Items listed in a dataset:
══════════
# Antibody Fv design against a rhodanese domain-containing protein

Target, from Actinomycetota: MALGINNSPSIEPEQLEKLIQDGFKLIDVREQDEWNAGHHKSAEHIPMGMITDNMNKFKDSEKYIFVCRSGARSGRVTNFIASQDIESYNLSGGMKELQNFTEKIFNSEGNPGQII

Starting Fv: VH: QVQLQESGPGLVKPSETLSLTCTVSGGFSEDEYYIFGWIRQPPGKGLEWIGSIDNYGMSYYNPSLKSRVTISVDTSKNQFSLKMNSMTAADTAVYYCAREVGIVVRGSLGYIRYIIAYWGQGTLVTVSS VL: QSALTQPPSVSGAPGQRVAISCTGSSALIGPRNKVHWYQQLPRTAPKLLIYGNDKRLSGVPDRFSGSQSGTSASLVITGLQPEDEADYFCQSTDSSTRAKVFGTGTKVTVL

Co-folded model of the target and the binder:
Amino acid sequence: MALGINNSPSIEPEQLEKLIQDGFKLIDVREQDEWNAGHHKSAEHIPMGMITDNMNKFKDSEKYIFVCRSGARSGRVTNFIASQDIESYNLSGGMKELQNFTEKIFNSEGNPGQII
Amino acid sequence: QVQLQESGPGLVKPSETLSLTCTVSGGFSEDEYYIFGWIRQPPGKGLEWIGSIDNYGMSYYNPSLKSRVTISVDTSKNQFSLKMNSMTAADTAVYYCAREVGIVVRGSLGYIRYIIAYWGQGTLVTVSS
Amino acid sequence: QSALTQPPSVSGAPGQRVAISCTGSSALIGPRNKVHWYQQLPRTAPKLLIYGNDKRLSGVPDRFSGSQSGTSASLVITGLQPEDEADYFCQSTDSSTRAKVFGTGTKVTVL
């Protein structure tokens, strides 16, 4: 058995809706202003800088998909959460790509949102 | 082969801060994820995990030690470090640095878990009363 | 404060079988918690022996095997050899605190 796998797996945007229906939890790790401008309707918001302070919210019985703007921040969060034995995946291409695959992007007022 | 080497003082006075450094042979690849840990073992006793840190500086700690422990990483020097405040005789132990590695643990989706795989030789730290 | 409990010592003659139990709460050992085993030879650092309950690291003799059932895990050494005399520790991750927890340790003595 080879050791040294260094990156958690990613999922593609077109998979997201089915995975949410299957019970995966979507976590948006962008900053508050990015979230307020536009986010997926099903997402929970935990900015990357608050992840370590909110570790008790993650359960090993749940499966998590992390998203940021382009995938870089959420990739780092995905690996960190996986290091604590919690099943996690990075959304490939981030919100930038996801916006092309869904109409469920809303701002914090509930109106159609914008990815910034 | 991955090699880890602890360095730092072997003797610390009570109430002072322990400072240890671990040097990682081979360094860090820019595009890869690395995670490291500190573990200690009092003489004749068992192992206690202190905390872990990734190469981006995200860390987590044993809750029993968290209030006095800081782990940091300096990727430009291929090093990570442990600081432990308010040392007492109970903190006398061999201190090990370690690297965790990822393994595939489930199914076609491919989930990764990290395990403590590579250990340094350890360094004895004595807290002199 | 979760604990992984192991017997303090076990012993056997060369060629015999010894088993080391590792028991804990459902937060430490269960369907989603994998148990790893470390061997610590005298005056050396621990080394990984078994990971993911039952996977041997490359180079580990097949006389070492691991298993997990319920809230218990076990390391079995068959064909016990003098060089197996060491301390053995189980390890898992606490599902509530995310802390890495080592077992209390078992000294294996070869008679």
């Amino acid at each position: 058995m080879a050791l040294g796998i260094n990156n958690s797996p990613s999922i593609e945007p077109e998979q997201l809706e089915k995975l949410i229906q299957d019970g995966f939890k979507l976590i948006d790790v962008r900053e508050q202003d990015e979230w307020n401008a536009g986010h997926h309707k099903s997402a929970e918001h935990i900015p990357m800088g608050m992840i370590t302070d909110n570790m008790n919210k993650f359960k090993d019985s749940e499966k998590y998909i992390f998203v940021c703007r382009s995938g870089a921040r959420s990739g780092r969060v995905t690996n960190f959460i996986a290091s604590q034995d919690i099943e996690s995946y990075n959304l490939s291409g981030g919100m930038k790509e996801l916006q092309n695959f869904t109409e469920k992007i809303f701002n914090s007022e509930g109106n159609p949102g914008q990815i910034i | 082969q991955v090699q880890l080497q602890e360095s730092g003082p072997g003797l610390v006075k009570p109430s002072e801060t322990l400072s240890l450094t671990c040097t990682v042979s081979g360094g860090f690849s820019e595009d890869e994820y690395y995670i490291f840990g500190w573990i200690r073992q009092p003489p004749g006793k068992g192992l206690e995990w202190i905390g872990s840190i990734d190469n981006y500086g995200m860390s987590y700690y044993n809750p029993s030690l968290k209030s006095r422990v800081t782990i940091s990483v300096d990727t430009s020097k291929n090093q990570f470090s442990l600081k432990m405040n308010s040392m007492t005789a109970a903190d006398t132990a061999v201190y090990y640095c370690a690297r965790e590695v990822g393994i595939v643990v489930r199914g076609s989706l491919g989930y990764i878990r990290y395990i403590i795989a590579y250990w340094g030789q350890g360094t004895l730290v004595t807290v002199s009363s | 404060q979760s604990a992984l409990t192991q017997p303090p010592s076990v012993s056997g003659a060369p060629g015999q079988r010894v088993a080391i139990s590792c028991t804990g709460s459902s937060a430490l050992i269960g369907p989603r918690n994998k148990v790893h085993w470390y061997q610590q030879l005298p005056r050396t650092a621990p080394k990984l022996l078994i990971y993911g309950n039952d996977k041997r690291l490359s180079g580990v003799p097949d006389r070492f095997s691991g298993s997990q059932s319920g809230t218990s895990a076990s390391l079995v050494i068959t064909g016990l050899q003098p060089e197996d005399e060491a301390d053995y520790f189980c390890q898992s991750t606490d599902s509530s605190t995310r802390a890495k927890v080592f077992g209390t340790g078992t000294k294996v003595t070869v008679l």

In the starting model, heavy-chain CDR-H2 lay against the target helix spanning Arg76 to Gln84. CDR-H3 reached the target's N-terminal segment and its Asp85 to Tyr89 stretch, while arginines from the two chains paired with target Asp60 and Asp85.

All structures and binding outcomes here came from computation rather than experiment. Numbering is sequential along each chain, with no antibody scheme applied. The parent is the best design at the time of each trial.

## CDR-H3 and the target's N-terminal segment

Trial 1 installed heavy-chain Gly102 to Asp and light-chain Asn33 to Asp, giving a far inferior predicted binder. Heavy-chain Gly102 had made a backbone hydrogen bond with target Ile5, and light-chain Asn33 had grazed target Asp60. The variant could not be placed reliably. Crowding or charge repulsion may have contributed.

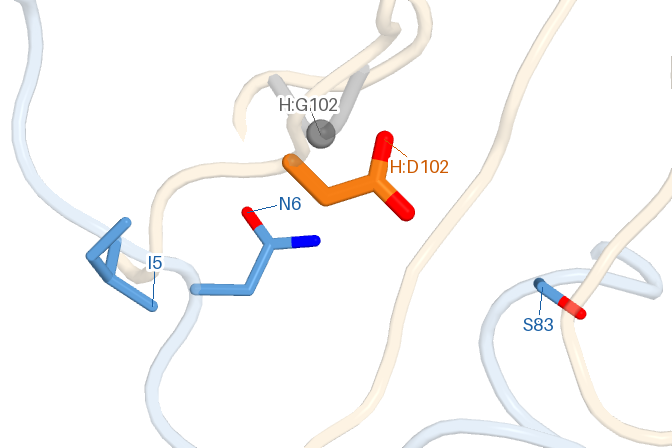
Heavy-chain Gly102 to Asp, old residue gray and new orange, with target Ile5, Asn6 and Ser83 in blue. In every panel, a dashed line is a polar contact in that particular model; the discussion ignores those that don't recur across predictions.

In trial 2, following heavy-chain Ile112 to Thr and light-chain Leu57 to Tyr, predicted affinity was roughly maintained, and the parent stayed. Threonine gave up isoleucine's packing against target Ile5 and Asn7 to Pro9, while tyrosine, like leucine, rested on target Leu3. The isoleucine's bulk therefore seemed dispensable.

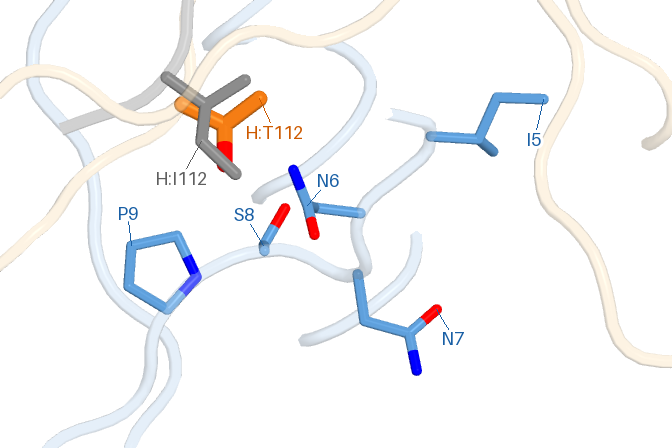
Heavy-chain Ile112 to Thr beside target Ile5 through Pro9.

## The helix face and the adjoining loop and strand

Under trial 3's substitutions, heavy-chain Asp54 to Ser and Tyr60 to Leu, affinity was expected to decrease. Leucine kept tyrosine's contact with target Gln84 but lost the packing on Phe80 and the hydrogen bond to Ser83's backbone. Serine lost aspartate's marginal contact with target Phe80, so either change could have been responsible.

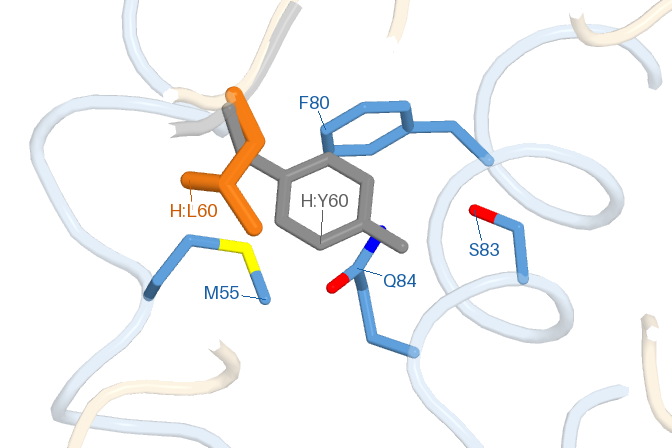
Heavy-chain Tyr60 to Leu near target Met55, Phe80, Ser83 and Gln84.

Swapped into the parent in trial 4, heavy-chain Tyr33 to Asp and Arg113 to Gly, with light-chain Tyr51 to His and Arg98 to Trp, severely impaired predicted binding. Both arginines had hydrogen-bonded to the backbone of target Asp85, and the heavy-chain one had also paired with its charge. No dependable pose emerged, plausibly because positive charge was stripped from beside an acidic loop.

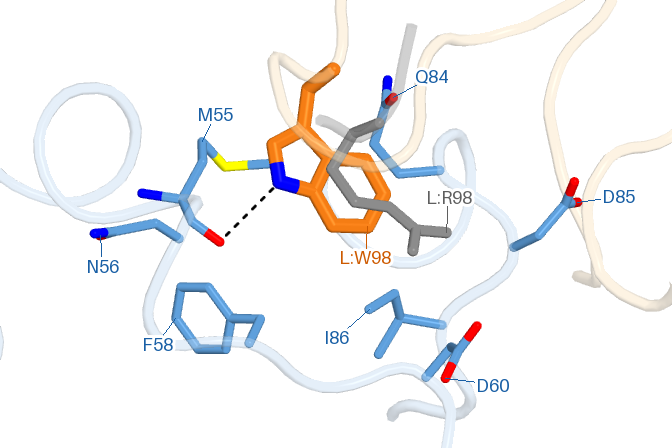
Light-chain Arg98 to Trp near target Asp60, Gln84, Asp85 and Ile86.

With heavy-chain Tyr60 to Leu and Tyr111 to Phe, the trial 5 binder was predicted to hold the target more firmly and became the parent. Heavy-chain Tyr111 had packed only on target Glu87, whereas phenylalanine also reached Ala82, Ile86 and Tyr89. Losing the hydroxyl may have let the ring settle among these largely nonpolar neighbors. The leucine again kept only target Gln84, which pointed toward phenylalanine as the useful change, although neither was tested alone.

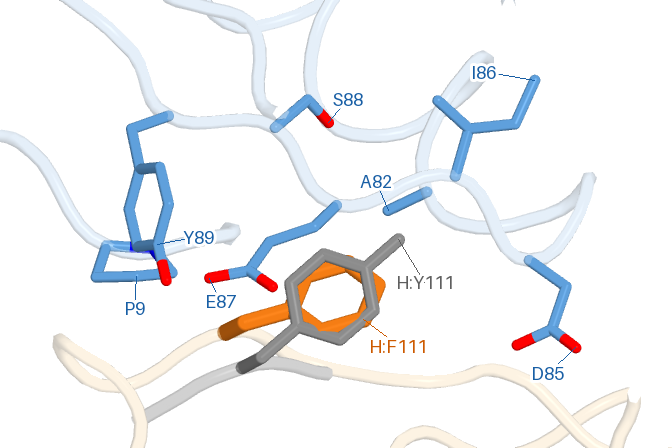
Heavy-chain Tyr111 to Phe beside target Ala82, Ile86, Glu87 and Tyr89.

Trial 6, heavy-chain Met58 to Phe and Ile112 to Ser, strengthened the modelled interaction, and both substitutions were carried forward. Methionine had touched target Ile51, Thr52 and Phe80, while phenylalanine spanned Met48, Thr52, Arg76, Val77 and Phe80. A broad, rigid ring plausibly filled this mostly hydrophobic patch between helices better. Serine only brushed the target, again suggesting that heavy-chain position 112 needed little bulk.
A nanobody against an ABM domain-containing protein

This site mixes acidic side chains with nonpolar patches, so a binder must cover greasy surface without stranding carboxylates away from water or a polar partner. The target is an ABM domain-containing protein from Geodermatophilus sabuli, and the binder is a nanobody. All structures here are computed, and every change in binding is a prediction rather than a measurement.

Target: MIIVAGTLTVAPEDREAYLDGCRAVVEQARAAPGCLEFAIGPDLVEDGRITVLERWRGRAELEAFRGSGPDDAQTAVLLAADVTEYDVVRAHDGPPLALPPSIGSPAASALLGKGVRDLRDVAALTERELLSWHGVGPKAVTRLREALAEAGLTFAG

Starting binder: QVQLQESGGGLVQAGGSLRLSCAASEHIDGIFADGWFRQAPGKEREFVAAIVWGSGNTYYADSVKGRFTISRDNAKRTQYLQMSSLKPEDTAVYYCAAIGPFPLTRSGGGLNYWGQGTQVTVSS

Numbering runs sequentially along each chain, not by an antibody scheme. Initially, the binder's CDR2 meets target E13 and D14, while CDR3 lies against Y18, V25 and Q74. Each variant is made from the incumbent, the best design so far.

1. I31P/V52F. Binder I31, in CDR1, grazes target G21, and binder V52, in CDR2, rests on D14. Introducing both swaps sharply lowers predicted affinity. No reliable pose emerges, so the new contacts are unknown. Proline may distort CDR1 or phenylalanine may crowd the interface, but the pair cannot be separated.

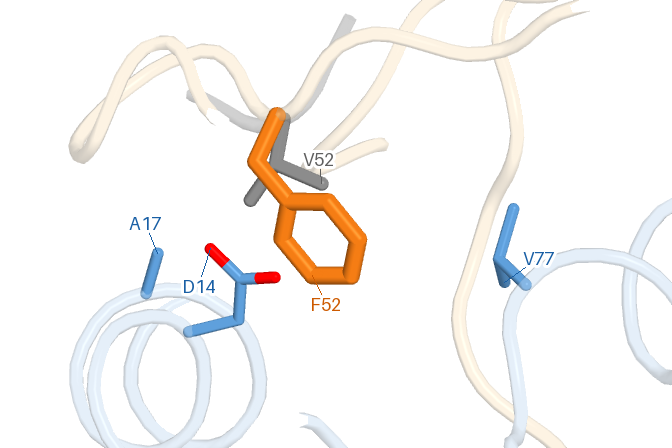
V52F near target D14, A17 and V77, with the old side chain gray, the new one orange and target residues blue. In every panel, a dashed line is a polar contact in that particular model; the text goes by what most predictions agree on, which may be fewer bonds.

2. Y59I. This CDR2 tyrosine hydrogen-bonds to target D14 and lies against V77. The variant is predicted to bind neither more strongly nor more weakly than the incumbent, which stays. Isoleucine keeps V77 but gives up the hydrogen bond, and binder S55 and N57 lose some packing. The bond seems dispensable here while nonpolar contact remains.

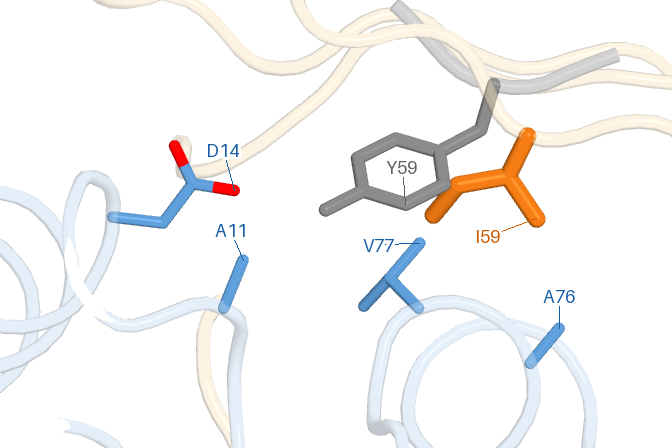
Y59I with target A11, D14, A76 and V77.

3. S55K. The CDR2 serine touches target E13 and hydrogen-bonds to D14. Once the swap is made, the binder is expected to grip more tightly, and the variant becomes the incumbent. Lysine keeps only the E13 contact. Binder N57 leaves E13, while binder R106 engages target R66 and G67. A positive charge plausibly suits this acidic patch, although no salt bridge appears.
══════════
Your answer should be the exact lines above from the one containing "Heavy-chain Gly102 to Asp, old" through the one containing "Light-chain Arg98 to", with both end lines kept and the pictures removed, please.

Heavy-chain Gly102 to Asp, old residue gray and new orange, with target Ile5, Asn6 and Ser83 in blue. In every panel, a dashed line is a polar contact in that particular model; the discussion ignores those that don't recur across predictions.

In trial 2, following heavy-chain Ile112 to Thr and light-chain Leu57 to Tyr, predicted affinity was roughly maintained, and the parent stayed. Threonine gave up isoleucine's packing against target Ile5 and Asn7 to Pro9, while tyrosine, like leucine, rested on target Leu3. The isoleucine's bulk therefore seemed dispensable.

Heavy-chain Ile112 to Thr beside target Ile5 through Pro9.

## The helix face and the adjoining loop and strand

Under trial 3's substitutions, heavy-chain Asp54 to Ser and Tyr60 to Leu, affinity was expected to decrease. Leucine kept tyrosine's contact with target Gln84 but lost the packing on Phe80 and the hydrogen bond to Ser83's backbone. Serine lost aspartate's marginal contact with target Phe80, so either change could have been responsible.

Heavy-chain Tyr60 to Leu near target Met55, Phe80, Ser83 and Gln84.

Swapped into the parent in trial 4, heavy-chain Tyr33 to Asp and Arg113 to Gly, with light-chain Tyr51 to His and Arg98 to Trp, severely impaired predicted binding. Both arginines had hydrogen-bonded to the backbone of target Asp85, and the heavy-chain one had also paired with its charge. No dependable pose emerged, plausibly because positive charge was stripped from beside an acidic loop.

Light-chain Arg98 to Trp near target Asp60, Gln84, Asp85 and Ile86.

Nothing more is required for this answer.